There had been not one but two steps taken in the proceeding by the claimants within the six months before 20 July 2015. As I have noted already,
they had expressly sought an adjournment of the hearing on 20 July. Furthermore, on 25 February 2015, again well within the six-month
period before 20 July 2015, they had filed an application for contempt orders in respect of alleged conduct by the defendants in
breach of earlier restraining orders which had been made by the Court on 14 October 2014.
- In light of the existence of those steps taken within the requisite six-month period, Mr Kapalu is unable to make any submission in
support of the Magistrate's decision and opposing the allowing 'of the appeal. I am, with respect, unable to see how that decision
could possibly have been made in these circumstances; the qualifying criteria for the exercise of the power in rule 9.10(2)(d) simply
were not present. It would have been possible for the Magistrate to decline the application for adjournment and then to proceed to
deal with the matter in the absence of the appellants, but that is not what she did. The appeal must therefore be, and is, allowed.

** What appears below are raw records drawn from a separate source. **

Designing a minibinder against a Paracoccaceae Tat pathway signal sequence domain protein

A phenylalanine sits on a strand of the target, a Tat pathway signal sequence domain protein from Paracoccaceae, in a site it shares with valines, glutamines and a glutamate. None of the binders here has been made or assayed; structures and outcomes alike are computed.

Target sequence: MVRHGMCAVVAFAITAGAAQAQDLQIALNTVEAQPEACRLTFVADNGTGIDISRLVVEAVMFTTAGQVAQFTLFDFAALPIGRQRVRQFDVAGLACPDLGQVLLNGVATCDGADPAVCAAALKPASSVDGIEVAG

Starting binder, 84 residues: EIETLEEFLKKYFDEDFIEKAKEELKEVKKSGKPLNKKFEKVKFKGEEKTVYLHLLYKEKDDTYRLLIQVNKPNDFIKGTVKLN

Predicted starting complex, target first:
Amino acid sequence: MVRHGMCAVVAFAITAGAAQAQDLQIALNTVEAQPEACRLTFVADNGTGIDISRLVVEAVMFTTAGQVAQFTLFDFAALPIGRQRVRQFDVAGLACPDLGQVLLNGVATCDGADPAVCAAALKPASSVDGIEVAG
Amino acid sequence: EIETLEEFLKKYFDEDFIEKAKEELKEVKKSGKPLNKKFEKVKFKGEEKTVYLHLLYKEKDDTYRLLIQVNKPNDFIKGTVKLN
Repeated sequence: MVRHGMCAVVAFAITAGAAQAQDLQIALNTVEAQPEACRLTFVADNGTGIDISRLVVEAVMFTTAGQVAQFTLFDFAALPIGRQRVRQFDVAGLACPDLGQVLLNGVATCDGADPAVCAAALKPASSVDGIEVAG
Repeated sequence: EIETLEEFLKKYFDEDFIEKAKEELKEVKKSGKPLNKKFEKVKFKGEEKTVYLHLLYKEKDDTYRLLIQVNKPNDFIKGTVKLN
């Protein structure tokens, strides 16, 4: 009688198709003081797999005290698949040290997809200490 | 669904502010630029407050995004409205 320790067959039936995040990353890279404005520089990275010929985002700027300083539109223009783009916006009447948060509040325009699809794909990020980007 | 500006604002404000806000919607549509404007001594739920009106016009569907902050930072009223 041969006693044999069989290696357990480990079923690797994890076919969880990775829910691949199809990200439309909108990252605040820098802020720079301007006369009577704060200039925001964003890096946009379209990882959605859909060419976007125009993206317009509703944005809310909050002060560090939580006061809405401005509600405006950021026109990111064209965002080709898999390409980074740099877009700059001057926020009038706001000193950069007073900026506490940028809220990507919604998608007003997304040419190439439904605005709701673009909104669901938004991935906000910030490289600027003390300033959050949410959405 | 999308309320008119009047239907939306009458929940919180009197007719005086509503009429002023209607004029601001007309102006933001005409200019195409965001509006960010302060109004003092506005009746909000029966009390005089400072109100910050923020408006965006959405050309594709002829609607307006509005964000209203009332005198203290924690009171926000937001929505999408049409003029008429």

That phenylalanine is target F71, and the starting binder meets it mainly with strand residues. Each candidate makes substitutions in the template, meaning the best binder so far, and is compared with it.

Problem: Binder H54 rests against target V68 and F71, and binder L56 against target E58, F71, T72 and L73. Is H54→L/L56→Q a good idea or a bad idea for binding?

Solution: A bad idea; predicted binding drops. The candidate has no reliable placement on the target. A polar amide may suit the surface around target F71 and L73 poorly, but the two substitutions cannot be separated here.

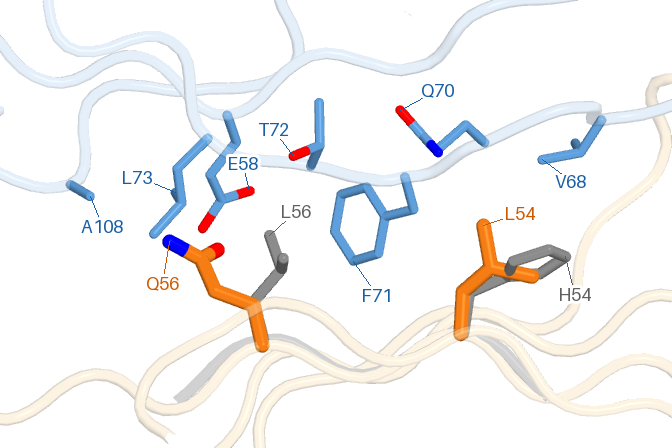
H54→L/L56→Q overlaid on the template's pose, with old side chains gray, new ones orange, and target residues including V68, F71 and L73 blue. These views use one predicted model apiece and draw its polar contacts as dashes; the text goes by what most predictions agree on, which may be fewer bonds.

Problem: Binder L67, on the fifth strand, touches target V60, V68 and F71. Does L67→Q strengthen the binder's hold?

- Incidentally, having written to the Court requesting an adjournment but not had a response, the appellants were required to arrange
an appearance of counsel, regardless of whether someone from Mr Kapapa's firm was available. There are far too many Vanuatu counsel
who seem to think that merely asking for an adjournment is enough and that if they have no response they may assume their application
has been granted.That is not the case: counsel are only excused attendance if the Court expressly grants an application for adjournment
or otherwise so orders.
- The Magistrate's Court file is to be returned to Tanna as soon as possible so that the matter can be progressed on its merits. I have
raised with Mr Iauma the procedural point that the claimants do not appear to have been those who were the victims of the alleged
assaults which is the basis for the claim, rather it appears to have been two of their grandchildren. My understanding is that they
are, or were at the time, both minors and in those circumstances an application should be made by the claimants for an order under
rule 3.8 for a person - and this could well be one of the current claimants - to act as litigation guardian for the two children.
- In principle, the appeal having been allowed the appellants are entitled to costs against the respondents. However, in circumstances
where there is no proof of service of the appeal the reality is that there has been no opportunity for Mr Kapalu to review the position
and if he thought fit perhaps to consent or at least not object to the appeal being allowed. He has certainly not attempted to dispute
the merits of the appeal today.
- I have therefore decided to reserve costs pending receipt of any sworn statement proving service of the appeal on Mr Kapalu shortly
after it was filed. If such proof is filed, and a copy of that should of course be served on Mr Kapalu, then I will receive submissions
from both parties on the question of costs.
- Any such proof of service and submissions are to be filed and served no later than 16 March 2016. If that is not done, costs in relation
to this appeal will lie where they have fallen.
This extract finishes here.